Excluding pictures, what does the listing below contain from the line with "Engineer: Light D58, in" up to and including the line with "Light D58W near", word for word?

○ ○ ○ ○ ○ ○ ○

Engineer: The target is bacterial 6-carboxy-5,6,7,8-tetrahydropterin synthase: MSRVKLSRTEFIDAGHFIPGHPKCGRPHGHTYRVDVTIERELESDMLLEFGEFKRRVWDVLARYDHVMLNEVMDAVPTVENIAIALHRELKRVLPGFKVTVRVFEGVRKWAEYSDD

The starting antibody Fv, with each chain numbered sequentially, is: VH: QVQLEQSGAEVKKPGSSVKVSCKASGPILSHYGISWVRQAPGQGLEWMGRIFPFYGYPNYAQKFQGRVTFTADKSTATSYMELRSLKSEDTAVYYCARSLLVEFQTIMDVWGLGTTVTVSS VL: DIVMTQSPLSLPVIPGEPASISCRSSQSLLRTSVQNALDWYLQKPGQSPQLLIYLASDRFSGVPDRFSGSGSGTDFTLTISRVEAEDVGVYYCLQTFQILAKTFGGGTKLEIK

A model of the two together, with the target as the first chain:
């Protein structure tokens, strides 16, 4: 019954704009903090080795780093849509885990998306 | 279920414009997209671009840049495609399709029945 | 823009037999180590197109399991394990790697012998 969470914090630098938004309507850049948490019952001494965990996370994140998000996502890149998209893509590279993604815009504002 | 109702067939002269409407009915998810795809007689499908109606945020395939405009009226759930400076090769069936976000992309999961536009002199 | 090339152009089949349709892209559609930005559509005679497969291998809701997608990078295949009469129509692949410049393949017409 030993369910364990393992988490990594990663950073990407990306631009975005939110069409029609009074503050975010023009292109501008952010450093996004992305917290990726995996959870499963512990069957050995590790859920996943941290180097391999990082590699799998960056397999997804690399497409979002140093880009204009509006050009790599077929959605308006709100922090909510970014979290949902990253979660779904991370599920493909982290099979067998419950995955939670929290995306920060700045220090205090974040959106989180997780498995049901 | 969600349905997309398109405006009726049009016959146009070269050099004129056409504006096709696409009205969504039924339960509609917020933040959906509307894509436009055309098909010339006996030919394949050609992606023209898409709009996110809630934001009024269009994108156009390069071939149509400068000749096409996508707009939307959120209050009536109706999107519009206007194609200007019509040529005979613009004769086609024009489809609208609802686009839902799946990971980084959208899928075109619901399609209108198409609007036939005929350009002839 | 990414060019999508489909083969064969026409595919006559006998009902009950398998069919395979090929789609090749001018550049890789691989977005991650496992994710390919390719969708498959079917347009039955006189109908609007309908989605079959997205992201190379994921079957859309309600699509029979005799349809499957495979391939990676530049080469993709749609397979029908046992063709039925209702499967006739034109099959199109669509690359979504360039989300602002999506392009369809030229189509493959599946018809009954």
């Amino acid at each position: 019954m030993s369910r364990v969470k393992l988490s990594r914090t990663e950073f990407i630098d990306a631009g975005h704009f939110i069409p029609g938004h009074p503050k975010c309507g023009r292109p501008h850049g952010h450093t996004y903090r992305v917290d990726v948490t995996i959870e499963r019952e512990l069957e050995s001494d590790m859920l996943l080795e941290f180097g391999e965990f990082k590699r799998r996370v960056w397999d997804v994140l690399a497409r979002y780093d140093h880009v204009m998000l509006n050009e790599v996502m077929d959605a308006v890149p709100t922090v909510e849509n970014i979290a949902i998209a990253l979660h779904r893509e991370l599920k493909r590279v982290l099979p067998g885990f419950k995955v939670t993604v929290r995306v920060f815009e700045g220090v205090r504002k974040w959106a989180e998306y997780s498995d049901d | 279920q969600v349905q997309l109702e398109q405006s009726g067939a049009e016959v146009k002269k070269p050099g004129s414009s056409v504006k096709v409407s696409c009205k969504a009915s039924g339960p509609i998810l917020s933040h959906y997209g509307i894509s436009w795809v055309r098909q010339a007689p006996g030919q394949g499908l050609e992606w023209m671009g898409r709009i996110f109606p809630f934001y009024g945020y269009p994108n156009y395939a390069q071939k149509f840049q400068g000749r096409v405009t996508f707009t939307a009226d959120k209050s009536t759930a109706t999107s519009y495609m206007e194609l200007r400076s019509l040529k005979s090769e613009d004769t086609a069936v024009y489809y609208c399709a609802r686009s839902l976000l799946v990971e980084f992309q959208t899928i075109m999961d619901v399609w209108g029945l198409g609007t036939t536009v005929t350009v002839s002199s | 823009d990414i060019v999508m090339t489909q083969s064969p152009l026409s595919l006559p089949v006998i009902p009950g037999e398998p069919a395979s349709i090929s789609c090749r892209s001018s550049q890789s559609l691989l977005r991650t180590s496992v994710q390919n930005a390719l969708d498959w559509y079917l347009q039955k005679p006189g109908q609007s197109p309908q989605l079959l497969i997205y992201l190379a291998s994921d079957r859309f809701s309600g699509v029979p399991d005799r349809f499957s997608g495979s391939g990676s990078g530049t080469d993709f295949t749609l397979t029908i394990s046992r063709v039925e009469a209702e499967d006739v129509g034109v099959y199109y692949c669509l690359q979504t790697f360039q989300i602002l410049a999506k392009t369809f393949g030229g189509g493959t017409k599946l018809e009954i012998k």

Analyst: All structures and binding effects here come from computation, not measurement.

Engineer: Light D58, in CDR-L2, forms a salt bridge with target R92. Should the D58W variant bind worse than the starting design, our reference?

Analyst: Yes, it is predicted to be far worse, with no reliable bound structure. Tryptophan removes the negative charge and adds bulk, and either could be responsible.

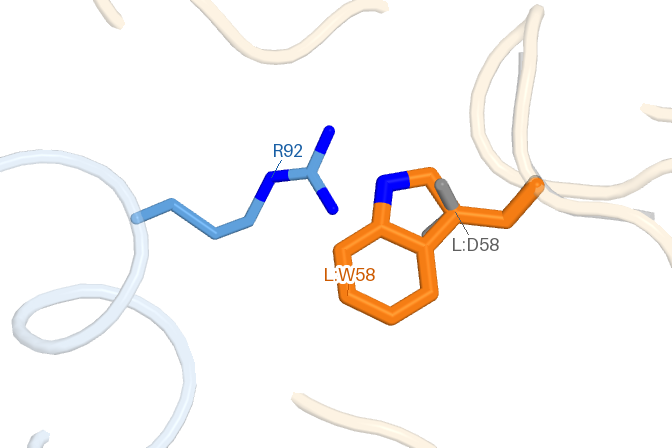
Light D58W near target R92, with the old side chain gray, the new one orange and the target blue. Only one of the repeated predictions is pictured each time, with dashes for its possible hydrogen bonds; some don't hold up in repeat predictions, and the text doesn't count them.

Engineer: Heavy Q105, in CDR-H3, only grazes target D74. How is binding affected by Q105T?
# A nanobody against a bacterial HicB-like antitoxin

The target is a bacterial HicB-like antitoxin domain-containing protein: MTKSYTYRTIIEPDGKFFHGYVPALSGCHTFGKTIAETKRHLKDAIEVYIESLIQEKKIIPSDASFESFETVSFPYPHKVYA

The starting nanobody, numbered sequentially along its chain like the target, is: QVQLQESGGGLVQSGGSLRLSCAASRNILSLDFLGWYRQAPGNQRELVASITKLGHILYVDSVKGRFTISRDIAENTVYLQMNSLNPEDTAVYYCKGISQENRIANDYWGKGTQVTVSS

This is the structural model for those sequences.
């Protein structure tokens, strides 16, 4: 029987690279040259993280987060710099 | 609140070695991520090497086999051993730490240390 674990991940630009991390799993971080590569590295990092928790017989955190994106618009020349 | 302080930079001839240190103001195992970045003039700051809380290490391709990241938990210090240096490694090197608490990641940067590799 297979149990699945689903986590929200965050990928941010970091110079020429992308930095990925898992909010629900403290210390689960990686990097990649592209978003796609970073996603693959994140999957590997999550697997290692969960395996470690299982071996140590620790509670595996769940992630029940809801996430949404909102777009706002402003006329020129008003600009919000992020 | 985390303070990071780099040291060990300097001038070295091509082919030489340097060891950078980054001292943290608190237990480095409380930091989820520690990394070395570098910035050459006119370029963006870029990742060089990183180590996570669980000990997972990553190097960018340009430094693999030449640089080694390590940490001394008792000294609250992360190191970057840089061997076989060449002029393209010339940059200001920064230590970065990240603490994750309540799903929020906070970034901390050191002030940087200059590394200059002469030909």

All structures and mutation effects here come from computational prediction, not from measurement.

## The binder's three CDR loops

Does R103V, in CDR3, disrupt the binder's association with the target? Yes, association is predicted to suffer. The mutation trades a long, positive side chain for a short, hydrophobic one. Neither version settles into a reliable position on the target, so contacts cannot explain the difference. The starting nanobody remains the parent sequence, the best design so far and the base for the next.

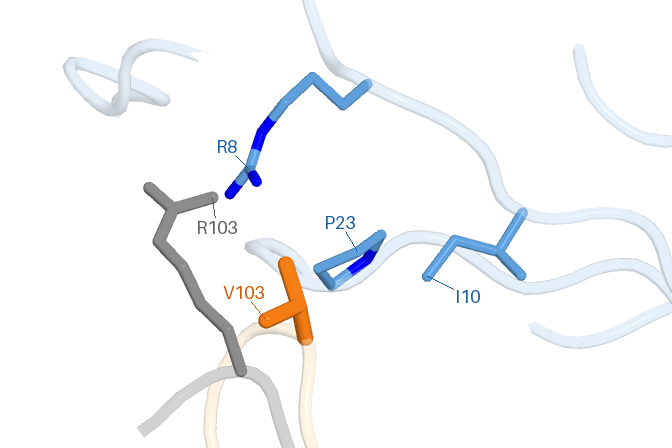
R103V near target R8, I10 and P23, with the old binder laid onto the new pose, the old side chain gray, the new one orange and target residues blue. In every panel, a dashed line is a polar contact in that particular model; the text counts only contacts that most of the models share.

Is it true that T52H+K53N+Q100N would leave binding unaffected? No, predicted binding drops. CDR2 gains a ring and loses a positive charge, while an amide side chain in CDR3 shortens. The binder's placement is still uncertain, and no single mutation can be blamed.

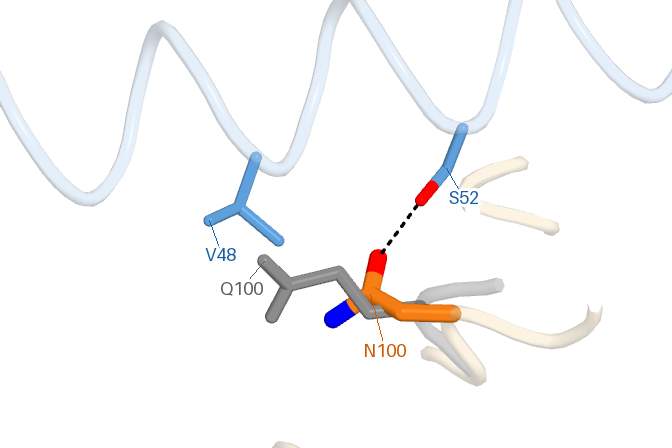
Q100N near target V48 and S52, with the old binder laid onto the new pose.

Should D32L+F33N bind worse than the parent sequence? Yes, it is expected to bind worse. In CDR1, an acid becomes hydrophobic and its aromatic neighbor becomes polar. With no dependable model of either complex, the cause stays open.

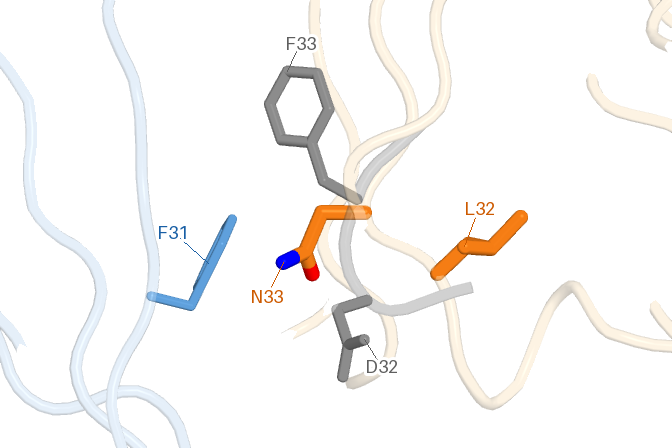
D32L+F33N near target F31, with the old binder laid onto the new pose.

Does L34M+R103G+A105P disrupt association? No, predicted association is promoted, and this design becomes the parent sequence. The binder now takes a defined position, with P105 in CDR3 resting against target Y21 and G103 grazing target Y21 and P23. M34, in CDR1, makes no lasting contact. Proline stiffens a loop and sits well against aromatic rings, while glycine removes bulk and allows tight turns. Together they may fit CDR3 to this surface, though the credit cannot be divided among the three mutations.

○ ○ ○ ○ ○ ○ ○

> [Result for this task]
Engineer: Light D58, in CDR-L2, forms a salt bridge with target R92. Should the D58W variant bind worse than the starting design, our reference?

Analyst: Yes, it is predicted to be far worse, with no reliable bound structure. Tryptophan removes the negative charge and adds bulk, and either could be responsible.

Light D58W near target R92, with the old side chain gray, the new one orange and the target blue. Only one of the repeated predictions is pictured each time, with dashes for its possible hydrogen bonds; some don't hold up in repeat predictions, and the text doesn't count them.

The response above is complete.